Consider building long-term positions in these stocks and ETFs to play an improving housing market.

By TheStockAdvisors Mar 21, 2012 10:23AM
By Glenn Rogers, Internet Wealth Builder

For the first time since the 2008 housing collapse we see signs of hope and an investment opportunity in the sector.

Consumer sentiment is improving. And affordability against median income is at one of its lowest points in history. All this has begun to move the markets. Here's a look at a variety of favorite stocks and ETFs to play this trend.

Some cautionary thoughts come to mind before I get to my recommendations. First, I believe the overall market is due for a fairly significant pullback. Second, the homebuilding stocks -- up about 85% since last October -- may pull back even more given the recent run they've had.

Once this happens, then I think you can begin to build positions. If you just can't wait or if I'm wrong you can take small positions now but no more than about 25% of your final target position. But over the longer term, 24 months or so, stocks in this area will continue to improve.

I am recommending SPDR Homebuilders ETF (XHB). This is an interesting basket of not only the major home builders like Lennar (LEN), D.R. Horton (DHI), and PulteGroup (PHM). It also holds a selection of related companies such as Home Depot (HD), Whirlpool Corp. (WHR), TempurPedic International (TPX), and Pier 1 Imports (PIR).

The units are up just over 14% over the past year compared to 5.5% for the S&P 500. Total holdings include 27 companies with roughly 30% of its assets in homebuilders and the rest in manufacturers and providers of home furnishings.

Another one that is worth a look is the iShares Dow Jones Home Construction ETF (ITB). Two-thirds of the total holdings of this fund are homebuilders.

Companies in the building materials segment occupy nearly 20% of the portfolio and home improvement related companies pick up another 9% of the total assets.

Names like Sherwin-Williams (SHW), Masco (MAS), and Ryland Group (RYL) are included in this basket. D.R. Horton (DHI) and NVR Inc. (NVR) are the two largest holdings.

This issue has not done as well as XHB, gaining 7.9% this past year compared to 5.5% for the S&P 500. Historically, the two issues trade similarly, but overall performance has been better with XHB.

Of course you can research individual stocks in these groups and look for higher beta (more risk, higher return potential) than you will get from the ETFs.

Toll Brothers (TOL) is one of my favorites, but as usual, you will trade some peace of mind for the possibility of improved performance.
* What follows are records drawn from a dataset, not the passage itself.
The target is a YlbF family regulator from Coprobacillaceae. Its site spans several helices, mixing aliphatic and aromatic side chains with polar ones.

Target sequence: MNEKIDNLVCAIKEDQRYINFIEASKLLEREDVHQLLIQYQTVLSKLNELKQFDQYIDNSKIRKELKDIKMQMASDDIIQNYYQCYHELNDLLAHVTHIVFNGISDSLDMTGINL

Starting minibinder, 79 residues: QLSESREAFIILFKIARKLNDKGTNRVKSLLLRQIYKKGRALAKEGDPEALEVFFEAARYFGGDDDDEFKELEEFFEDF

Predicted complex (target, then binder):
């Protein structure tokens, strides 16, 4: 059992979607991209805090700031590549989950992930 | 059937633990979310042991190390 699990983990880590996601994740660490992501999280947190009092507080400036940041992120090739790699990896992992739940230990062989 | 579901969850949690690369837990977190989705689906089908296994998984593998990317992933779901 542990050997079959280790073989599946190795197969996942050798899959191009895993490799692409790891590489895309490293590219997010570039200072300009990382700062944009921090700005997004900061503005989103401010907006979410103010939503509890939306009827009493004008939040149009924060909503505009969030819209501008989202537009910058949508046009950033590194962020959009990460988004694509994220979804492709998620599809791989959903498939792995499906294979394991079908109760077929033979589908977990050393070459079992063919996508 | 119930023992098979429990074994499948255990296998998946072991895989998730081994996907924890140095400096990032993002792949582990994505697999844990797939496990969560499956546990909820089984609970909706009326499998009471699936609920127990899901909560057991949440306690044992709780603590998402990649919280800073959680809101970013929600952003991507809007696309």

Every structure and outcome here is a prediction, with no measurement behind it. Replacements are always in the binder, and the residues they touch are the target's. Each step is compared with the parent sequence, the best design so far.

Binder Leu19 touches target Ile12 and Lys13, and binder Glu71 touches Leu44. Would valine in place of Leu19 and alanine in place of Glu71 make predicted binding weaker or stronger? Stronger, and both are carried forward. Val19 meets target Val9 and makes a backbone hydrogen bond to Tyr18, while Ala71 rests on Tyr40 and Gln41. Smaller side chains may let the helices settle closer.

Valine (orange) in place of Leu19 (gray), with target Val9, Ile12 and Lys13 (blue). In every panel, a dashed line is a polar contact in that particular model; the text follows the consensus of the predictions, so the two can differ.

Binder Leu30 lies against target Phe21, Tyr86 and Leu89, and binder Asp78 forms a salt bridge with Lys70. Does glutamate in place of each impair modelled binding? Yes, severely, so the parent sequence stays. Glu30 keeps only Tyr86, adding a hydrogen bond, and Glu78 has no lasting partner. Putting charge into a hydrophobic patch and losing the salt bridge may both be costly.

For a lower-risk play, PulteGroup (PHM) is another favorite. This is an unusual stock in that it is based on a 40-year debt instrument. As such, there is very little upside price potential here. However, it pays a hefty dividend, unlike many other companies that had their dividends suspended after the housing market collapsed. The current payment is $1.84 per share annually for an attractive yield of 7.4%.